Ce n’est pas parce que le projet est terminé qu’il faut passer à autre chose sans se poser de question. Même si en apparence tout s’est bien passé. Après un vol en meeting aérien, Philippe Chandelle explique qu’il s’isole et s’en remémore tout le déroulement en notant les soucis éventuels. Et cela au maximum quelques heures après l’événement, pour être sûr de ne rien oublier. Carsten Laue applique cette méthode tant après un vol qu’après une négociation, par exemple.

«Je réfléchis à mes réactions, mon comportement. Je me demande à quel moment j’aurais pu faire mieux.» Cette culture du feedback permet de prendre du recul.

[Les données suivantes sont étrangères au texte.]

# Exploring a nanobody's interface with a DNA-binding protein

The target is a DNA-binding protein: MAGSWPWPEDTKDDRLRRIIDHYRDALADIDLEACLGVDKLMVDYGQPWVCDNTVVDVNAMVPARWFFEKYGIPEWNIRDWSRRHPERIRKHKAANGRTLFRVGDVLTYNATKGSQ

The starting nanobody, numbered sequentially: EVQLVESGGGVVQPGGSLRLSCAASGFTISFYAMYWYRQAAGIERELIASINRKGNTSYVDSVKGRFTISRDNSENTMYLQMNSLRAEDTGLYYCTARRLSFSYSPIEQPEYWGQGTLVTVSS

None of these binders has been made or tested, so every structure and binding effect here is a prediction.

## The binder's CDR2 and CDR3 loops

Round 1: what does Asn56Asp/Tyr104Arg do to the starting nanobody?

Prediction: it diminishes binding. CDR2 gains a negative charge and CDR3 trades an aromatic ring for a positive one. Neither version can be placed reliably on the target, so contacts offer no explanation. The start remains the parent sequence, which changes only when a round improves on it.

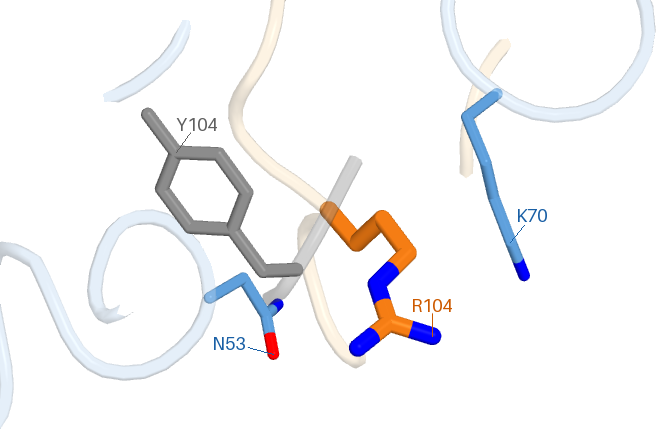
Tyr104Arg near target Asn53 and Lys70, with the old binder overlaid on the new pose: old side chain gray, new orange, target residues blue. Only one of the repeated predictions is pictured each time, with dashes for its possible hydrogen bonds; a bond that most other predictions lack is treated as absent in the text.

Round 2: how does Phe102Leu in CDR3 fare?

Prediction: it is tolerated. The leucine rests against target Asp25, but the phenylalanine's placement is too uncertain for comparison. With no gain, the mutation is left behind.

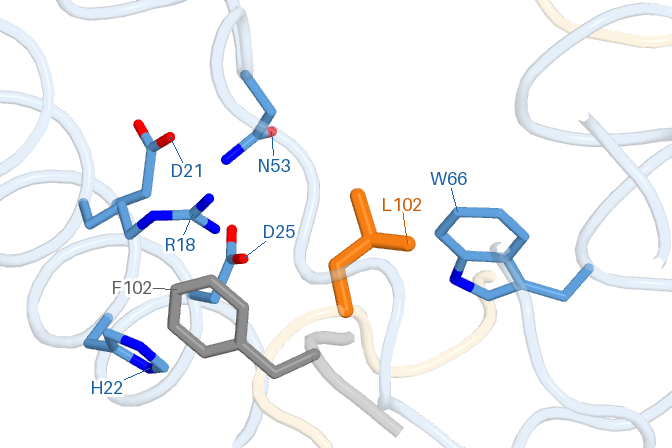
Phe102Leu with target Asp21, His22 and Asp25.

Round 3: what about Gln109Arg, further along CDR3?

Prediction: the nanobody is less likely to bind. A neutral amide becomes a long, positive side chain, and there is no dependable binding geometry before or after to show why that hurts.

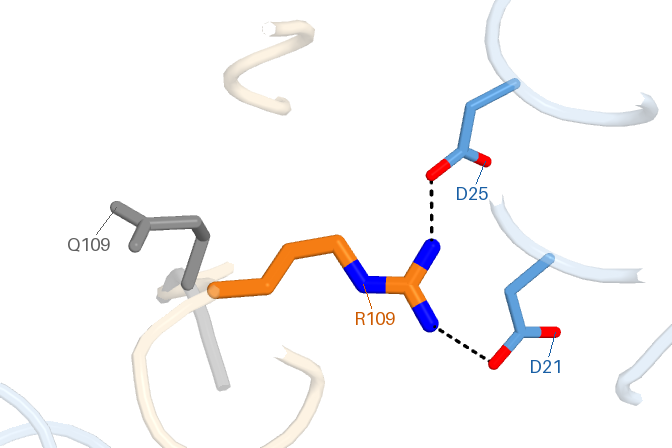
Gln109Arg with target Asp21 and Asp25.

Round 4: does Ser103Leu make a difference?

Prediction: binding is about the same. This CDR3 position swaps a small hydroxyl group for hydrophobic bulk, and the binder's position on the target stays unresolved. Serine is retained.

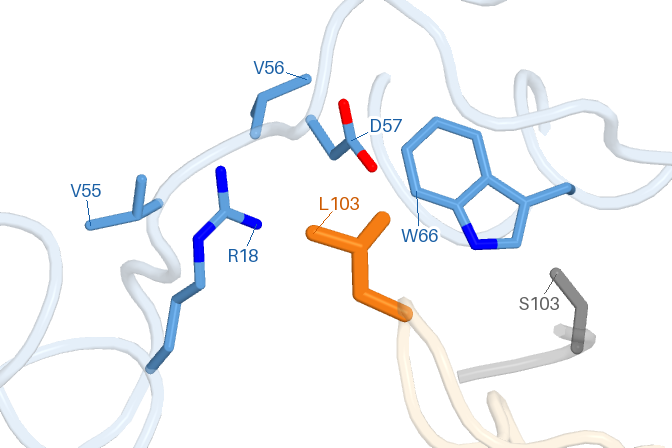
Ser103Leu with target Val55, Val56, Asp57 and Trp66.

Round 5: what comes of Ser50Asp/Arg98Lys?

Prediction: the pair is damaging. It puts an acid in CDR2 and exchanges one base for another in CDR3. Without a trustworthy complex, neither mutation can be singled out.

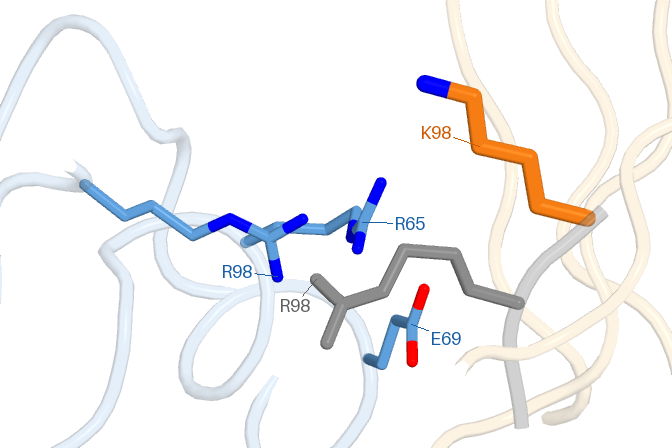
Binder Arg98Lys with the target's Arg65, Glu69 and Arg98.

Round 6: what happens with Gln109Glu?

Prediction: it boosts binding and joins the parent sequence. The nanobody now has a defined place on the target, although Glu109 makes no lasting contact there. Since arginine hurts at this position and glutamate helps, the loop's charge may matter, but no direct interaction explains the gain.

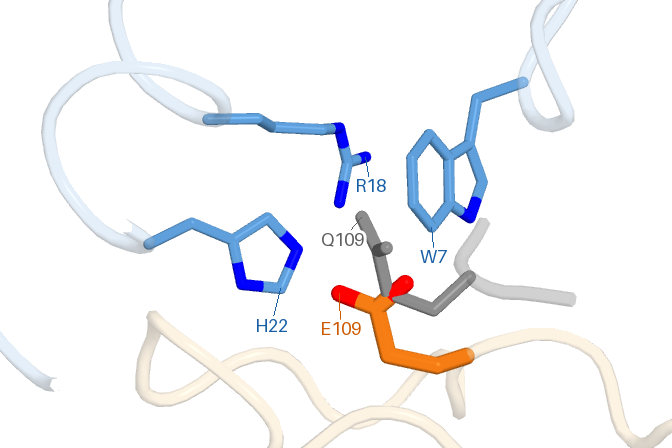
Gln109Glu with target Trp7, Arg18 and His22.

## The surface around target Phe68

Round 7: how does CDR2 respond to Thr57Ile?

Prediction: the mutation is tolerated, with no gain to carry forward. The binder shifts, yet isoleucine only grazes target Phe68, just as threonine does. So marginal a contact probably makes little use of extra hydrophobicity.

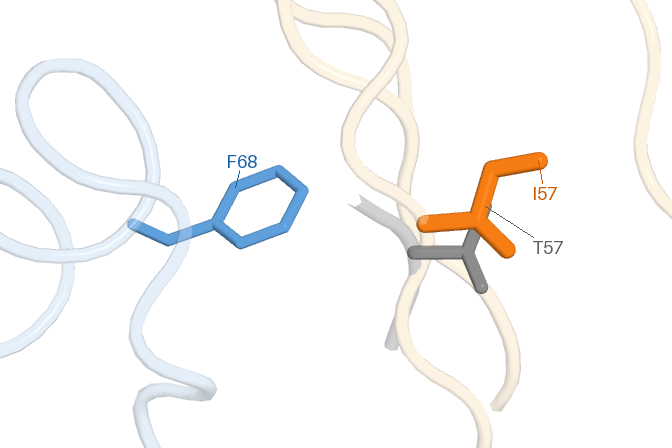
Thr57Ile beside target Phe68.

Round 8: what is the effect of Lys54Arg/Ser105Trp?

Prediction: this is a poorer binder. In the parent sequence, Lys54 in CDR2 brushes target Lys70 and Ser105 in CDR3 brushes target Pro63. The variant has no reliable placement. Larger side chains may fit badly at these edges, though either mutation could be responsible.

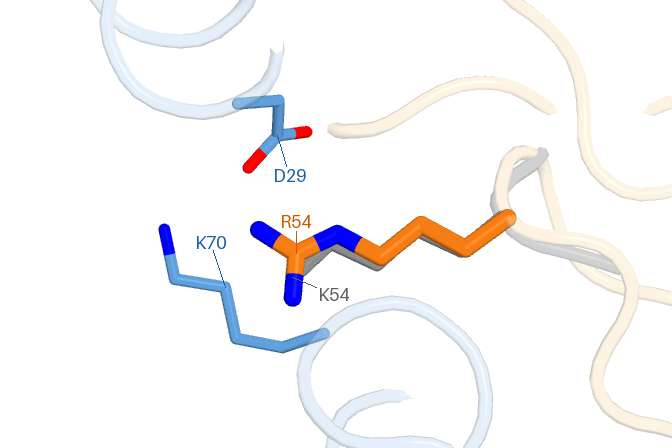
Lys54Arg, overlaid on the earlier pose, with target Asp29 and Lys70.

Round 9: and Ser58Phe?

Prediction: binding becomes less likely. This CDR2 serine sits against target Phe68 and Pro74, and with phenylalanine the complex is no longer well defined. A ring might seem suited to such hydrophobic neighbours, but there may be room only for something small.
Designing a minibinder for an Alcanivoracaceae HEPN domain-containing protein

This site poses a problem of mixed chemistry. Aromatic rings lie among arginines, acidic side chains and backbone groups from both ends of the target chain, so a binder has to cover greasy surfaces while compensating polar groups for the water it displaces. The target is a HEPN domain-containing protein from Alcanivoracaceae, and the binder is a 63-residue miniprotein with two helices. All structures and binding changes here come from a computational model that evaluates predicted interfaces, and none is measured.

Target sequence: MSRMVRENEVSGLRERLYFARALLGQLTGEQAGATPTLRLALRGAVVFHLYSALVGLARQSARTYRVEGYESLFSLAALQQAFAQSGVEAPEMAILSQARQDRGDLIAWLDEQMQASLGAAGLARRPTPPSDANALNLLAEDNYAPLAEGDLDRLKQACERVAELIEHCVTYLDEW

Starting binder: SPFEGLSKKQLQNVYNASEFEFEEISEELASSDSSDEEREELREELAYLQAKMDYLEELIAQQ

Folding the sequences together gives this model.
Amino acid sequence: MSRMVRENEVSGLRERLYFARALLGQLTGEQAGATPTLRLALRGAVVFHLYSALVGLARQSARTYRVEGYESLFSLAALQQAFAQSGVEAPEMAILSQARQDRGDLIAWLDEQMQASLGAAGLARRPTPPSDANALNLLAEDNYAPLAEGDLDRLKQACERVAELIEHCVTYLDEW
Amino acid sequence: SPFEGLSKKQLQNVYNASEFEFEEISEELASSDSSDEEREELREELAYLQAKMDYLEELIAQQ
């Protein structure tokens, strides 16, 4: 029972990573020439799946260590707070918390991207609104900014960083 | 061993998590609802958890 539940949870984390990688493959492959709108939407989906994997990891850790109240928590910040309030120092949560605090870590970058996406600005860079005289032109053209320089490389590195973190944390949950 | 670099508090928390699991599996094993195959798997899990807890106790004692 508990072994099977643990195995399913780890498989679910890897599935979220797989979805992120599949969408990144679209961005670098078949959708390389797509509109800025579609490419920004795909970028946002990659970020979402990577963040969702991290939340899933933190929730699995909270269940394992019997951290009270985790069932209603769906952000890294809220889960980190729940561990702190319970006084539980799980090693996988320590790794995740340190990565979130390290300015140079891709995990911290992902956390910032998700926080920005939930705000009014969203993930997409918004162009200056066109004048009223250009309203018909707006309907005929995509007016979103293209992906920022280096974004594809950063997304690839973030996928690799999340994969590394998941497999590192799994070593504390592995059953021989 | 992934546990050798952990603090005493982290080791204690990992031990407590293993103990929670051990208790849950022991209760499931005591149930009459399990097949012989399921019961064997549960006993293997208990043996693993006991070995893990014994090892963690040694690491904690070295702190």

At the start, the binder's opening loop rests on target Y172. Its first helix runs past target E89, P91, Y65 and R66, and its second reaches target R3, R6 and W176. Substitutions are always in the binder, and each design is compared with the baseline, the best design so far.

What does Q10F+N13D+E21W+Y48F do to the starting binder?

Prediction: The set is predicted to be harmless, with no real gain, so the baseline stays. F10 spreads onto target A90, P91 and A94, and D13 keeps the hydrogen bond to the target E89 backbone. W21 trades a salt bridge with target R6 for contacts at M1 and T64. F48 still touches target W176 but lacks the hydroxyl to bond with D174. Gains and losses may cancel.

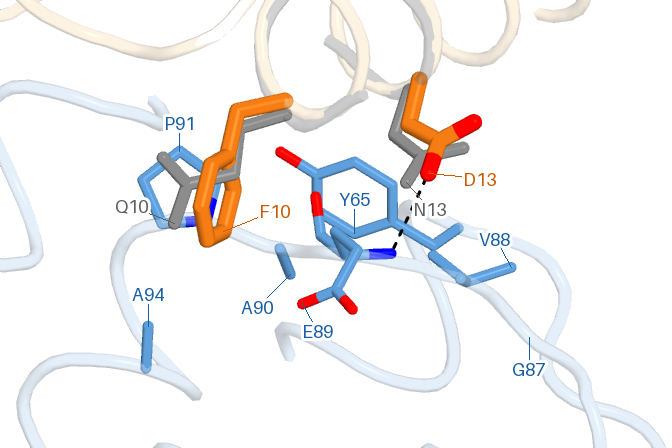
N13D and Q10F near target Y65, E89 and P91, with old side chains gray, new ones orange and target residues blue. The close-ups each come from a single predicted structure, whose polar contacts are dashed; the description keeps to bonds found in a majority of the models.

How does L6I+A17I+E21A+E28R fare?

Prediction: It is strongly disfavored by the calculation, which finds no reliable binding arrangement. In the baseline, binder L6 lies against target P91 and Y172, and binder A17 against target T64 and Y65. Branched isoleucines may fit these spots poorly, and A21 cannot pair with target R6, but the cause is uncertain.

Mentionnons encore un élément qui a son importance dans tout le processus: le rituel. Les pilotes mettent en place leurs propres rituels, que ce soit pour la concentration, la détente, et même le «coup de pied au cul moral», tel que le décrit Philippe Chandelle. «Avant un vol de voltige, je m’accorde exactement soixante secondes pour me recentrer. Parfois, si je trouve que je ne suis pas assez à mon affaire, je me secoue physiquement! J’ai trouvé des trucs pour me détendre si je suis trop crispé.»

Ses «trucs» à lui sont étroitement liés à l’humour, un aspect qui a d’ailleurs parfaitement sa place dans l’aéronautique de manière générale. «La métaphore des bonnes pratiques issues de l’aéronautique trouve tout son sens et s’applique parfaitement aux réalités du monde de l’entreprise. Je souhaite me faire messagère de cette idée dont j’ai décelé la force en 2009», conclut Constance Rivier. Attention, ça va planer au bureau!